▶ What is being asked
For this exercise, reproduce only the lines from the one holding "What happens if" through the final line of the data below, exactly, and omit pictures.

▶ Items listed in a dataset

──────────────────────────────

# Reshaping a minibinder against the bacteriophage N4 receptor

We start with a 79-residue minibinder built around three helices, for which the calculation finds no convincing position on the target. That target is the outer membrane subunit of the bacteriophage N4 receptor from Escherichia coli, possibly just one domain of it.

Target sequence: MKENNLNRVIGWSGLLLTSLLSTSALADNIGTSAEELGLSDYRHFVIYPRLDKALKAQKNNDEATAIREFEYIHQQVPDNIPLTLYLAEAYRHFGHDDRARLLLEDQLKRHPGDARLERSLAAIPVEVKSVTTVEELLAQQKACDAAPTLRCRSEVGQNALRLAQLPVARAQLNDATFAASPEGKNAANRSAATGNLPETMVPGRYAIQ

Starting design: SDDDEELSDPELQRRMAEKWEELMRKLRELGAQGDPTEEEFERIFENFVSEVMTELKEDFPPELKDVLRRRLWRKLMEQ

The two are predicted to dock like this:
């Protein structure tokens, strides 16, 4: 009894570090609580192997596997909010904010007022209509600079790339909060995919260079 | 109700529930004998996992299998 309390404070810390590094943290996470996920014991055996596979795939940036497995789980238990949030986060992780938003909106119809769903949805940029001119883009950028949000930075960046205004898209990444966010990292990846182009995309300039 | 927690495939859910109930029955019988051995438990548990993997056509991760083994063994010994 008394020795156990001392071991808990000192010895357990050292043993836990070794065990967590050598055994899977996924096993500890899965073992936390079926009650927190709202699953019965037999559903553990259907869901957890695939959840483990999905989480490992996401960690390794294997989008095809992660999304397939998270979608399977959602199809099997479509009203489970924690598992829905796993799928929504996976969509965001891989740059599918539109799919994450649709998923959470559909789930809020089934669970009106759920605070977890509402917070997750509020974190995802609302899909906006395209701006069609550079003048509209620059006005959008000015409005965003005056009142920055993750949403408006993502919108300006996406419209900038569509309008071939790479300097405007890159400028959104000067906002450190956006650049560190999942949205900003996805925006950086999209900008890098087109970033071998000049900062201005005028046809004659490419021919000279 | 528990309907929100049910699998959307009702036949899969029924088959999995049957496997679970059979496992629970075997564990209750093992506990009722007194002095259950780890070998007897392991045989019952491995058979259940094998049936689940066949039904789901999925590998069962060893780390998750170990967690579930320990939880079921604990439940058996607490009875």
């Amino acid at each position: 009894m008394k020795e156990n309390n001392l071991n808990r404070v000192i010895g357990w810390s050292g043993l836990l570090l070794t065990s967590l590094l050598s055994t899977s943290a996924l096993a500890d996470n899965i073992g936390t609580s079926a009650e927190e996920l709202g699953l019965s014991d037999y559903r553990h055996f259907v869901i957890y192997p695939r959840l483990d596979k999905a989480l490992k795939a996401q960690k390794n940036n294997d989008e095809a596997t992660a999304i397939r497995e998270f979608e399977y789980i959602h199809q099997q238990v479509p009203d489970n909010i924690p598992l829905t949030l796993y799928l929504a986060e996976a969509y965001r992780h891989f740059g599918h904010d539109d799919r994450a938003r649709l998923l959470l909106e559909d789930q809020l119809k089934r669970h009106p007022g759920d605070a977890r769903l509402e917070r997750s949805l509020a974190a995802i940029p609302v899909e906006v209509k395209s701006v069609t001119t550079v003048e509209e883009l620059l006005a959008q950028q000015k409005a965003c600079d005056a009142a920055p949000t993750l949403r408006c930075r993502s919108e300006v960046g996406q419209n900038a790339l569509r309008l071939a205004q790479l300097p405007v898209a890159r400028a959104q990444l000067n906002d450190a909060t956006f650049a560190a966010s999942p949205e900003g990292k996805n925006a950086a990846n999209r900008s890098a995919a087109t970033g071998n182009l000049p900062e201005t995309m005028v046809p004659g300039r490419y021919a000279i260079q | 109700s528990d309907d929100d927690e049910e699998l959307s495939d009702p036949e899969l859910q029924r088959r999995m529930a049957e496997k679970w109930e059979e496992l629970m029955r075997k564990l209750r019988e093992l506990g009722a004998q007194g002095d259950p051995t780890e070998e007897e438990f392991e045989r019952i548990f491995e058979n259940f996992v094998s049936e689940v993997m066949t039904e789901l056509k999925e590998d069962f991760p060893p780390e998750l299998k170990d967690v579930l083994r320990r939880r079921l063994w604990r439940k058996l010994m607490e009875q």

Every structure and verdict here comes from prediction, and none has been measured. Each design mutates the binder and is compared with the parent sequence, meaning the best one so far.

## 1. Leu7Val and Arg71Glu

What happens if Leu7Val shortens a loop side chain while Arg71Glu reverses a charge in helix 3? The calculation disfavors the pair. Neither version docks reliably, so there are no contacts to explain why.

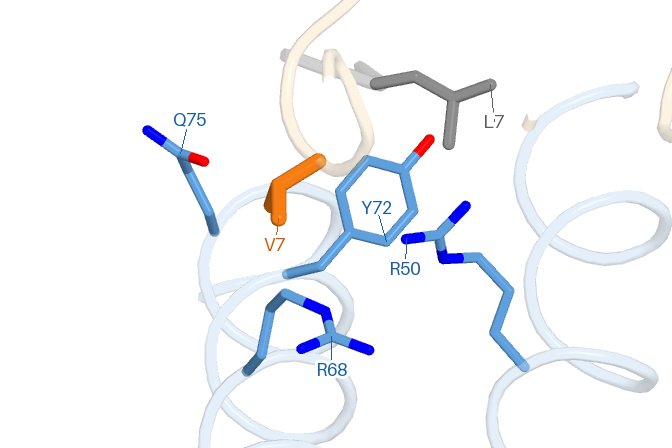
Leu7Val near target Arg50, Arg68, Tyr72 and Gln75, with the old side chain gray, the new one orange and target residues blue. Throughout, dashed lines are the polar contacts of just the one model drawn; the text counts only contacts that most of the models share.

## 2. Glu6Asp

──────────────────────────────

▶ Completed exercise
What happens if Leu7Val shortens a loop side chain while Arg71Glu reverses a charge in helix 3? The calculation disfavors the pair. Neither version docks reliably, so there are no contacts to explain why.

Leu7Val near target Arg50, Arg68, Tyr72 and Gln75, with the old side chain gray, the new one orange and target residues blue. Throughout, dashed lines are the polar contacts of just the one model drawn; the text counts only contacts that most of the models share.

## 2. Glu6Asp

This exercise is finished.